* _Assignment_: The lines from the start of the data up to and including the one with "Structure prediction before" should be returned exactly, and nothing else.

Stored data entries

———

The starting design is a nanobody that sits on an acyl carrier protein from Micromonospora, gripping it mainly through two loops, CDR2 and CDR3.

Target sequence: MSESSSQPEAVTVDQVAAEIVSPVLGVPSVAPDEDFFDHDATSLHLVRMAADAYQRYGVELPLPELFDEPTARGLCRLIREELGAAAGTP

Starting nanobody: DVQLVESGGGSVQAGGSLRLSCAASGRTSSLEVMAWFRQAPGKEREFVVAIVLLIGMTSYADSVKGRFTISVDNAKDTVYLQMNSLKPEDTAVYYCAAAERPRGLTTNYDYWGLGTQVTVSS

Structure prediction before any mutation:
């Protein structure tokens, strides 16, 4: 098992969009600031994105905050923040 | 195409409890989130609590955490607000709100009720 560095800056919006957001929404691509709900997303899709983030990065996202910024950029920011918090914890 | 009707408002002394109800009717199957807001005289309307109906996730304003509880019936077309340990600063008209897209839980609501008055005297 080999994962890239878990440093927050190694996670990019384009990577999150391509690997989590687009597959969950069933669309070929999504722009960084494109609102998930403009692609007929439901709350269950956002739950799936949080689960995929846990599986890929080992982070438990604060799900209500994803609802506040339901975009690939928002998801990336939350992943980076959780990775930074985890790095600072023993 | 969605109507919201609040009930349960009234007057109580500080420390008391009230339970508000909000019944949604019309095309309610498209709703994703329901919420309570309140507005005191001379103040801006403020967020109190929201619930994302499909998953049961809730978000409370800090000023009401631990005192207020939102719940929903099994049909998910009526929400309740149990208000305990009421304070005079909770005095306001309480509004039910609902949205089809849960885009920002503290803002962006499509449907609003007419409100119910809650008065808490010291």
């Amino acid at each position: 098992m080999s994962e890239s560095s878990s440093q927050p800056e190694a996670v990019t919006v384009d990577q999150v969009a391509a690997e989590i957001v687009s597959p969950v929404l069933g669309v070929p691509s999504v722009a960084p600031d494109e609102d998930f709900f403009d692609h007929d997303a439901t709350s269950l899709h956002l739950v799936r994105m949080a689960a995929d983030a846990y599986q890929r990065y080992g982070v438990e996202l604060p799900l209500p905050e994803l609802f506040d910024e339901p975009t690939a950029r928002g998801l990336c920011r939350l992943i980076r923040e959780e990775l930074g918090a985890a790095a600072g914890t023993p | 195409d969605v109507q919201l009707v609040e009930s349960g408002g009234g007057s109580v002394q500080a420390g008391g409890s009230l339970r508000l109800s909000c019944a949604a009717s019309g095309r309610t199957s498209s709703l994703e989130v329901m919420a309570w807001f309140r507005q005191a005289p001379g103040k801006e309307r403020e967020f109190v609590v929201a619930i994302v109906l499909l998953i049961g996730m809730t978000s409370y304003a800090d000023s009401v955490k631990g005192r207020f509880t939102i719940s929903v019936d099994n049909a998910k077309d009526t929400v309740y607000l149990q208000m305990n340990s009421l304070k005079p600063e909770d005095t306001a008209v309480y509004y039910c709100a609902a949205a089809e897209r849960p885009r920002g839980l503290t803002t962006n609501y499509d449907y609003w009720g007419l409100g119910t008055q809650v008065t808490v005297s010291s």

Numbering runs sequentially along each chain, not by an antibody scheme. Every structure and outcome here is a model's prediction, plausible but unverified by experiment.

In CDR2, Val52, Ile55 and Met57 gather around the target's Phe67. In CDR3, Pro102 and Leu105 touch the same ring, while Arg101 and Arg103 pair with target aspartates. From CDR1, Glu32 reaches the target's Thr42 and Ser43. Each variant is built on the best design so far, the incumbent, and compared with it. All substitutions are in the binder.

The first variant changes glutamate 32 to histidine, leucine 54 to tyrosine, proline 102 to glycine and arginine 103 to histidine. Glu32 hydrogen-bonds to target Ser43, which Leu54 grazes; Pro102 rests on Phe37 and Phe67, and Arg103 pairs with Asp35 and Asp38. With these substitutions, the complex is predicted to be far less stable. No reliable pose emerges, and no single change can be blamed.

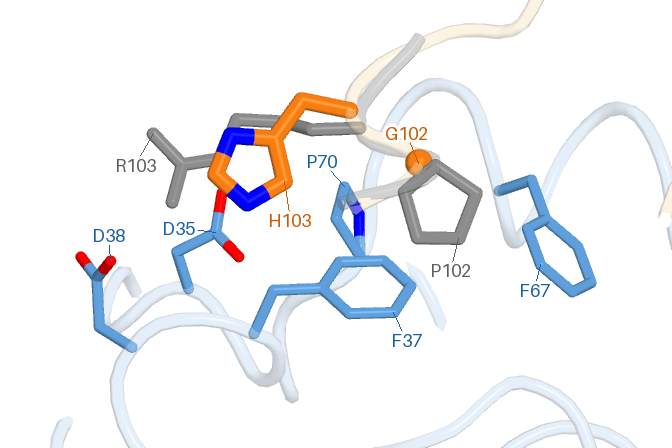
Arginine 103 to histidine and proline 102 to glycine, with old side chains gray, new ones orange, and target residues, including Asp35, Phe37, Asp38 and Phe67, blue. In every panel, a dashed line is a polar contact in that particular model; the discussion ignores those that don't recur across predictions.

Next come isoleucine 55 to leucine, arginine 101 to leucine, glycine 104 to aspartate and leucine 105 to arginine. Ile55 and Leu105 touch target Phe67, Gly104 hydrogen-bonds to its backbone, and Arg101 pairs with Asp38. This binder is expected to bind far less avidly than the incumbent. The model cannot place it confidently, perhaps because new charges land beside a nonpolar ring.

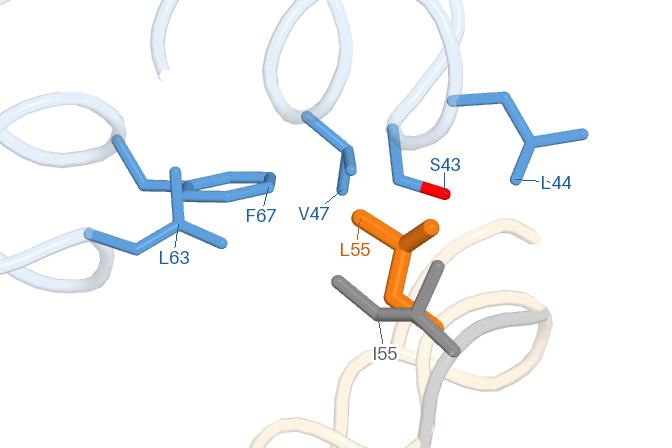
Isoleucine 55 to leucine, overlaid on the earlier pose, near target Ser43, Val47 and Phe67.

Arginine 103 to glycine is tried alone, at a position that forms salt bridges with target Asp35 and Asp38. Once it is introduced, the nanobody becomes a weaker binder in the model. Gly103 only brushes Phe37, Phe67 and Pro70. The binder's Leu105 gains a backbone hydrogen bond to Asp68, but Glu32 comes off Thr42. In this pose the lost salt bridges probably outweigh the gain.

———

* _Answer below_:
The starting design is a nanobody that sits on an acyl carrier protein from Micromonospora, gripping it mainly through two loops, CDR2 and CDR3.

Target sequence: MSESSSQPEAVTVDQVAAEIVSPVLGVPSVAPDEDFFDHDATSLHLVRMAADAYQRYGVELPLPELFDEPTARGLCRLIREELGAAAGTP

Starting nanobody: DVQLVESGGGSVQAGGSLRLSCAASGRTSSLEVMAWFRQAPGKEREFVVAIVLLIGMTSYADSVKGRFTISVDNAKDTVYLQMNSLKPEDTAVYYCAAAERPRGLTTNYDYWGLGTQVTVSS

Structure prediction before any mutation:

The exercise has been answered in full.